Non solo, gli effetti della pronuncia riguardano anche i giudizi in corso, nell’ambito dei quali i giudici non potranno più fare applicazione della norma illegittima, accertando se il fatto costituente il giustificato motivo oggettivo di licenziamento sia o meno manifestamente insussistente. D’ora in poi, anche nei procedimenti pendenti e non ancora definiti con sentenza, i giudici dovranno limitarsi ad accertare se i motivi organizzativi posti alla base del licenziamento siano realmente esistenti, senza effettuare alcuna verifica in ordine alla manifesta insussistenza degli stessi.

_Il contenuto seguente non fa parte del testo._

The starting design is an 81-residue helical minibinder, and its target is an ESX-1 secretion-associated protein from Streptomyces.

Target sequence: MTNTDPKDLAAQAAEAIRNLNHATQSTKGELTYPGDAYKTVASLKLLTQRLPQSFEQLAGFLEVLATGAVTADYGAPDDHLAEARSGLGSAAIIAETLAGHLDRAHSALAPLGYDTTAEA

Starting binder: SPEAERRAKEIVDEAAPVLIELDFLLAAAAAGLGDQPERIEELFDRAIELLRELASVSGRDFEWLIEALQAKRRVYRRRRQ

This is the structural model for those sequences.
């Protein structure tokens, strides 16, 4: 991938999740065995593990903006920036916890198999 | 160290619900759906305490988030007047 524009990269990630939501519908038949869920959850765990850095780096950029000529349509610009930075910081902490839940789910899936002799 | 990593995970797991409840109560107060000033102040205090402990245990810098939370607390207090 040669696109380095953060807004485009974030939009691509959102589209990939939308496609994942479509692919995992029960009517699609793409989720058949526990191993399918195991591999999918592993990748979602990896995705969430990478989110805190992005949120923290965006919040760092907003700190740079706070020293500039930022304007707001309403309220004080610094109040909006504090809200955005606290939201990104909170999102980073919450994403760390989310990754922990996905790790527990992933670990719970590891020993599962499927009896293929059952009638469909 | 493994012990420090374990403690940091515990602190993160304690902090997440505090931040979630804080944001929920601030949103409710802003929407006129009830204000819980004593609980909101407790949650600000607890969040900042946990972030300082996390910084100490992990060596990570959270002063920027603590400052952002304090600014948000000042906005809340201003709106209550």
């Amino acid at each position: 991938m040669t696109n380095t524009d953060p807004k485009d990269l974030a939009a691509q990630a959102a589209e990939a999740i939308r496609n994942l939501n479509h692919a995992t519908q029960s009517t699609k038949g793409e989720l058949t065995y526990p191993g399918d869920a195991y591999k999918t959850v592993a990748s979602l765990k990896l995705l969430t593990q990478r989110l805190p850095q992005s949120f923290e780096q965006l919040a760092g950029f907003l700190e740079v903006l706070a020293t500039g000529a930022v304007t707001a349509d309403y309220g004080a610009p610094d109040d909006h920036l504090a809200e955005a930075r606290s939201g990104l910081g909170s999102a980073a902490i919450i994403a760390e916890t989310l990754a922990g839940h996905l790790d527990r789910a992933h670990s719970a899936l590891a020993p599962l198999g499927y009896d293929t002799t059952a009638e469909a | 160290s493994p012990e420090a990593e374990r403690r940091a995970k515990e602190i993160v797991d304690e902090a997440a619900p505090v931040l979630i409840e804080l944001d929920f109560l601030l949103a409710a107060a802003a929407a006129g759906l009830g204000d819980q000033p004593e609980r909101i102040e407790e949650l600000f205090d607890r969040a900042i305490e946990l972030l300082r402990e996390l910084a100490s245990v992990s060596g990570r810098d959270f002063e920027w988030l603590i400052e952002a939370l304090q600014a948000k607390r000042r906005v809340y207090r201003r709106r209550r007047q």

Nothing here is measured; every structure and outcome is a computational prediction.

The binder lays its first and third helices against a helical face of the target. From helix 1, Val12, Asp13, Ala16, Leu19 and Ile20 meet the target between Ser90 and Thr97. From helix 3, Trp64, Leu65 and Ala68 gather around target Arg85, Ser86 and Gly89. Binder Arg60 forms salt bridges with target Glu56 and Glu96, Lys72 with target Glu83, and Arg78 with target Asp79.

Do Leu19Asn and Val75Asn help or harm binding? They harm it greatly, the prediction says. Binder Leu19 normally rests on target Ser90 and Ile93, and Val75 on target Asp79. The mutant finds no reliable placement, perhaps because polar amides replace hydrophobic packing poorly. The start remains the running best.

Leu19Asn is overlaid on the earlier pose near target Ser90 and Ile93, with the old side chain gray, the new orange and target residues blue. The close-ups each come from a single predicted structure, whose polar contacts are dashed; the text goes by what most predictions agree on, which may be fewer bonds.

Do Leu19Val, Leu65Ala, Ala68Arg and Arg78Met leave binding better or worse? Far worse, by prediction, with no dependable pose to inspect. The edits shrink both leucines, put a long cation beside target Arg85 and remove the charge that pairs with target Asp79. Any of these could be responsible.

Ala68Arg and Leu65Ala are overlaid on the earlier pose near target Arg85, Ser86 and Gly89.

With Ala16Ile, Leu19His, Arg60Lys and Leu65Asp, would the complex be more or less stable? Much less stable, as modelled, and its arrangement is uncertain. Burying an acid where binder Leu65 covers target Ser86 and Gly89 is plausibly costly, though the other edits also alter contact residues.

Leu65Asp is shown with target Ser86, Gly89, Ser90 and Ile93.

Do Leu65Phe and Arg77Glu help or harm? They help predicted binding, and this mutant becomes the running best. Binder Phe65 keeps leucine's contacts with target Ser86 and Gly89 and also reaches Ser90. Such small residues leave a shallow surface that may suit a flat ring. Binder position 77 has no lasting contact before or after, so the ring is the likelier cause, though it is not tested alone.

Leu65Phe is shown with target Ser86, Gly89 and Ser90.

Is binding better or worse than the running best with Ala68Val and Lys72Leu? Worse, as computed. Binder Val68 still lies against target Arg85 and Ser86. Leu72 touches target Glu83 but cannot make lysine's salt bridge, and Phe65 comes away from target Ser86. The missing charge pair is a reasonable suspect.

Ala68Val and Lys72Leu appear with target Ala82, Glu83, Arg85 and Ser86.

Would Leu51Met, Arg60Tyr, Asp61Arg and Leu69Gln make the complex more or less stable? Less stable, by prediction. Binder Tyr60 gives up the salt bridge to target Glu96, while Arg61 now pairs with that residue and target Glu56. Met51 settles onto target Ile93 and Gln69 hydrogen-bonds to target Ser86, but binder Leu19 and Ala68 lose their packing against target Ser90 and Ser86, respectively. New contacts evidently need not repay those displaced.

Le uniche fattispecie che non saranno interessate dalla pronuncia in questione sono unicamente quelle già definite, e cioè i licenziamenti già intimati per i quali siano spirati i termini decadenziali di impugnazione oppure quelli già oggetto di impugnazione il cui procedimento sia stato definito con sentenza passata in giudicato. Al di là di queste ipotesi residuali, la sentenza della Corte Costituzionale è destinata a produrre, sin da subito, i suoi effetti disapplicativi della parola «manifesta» dichiarata incostituzionale.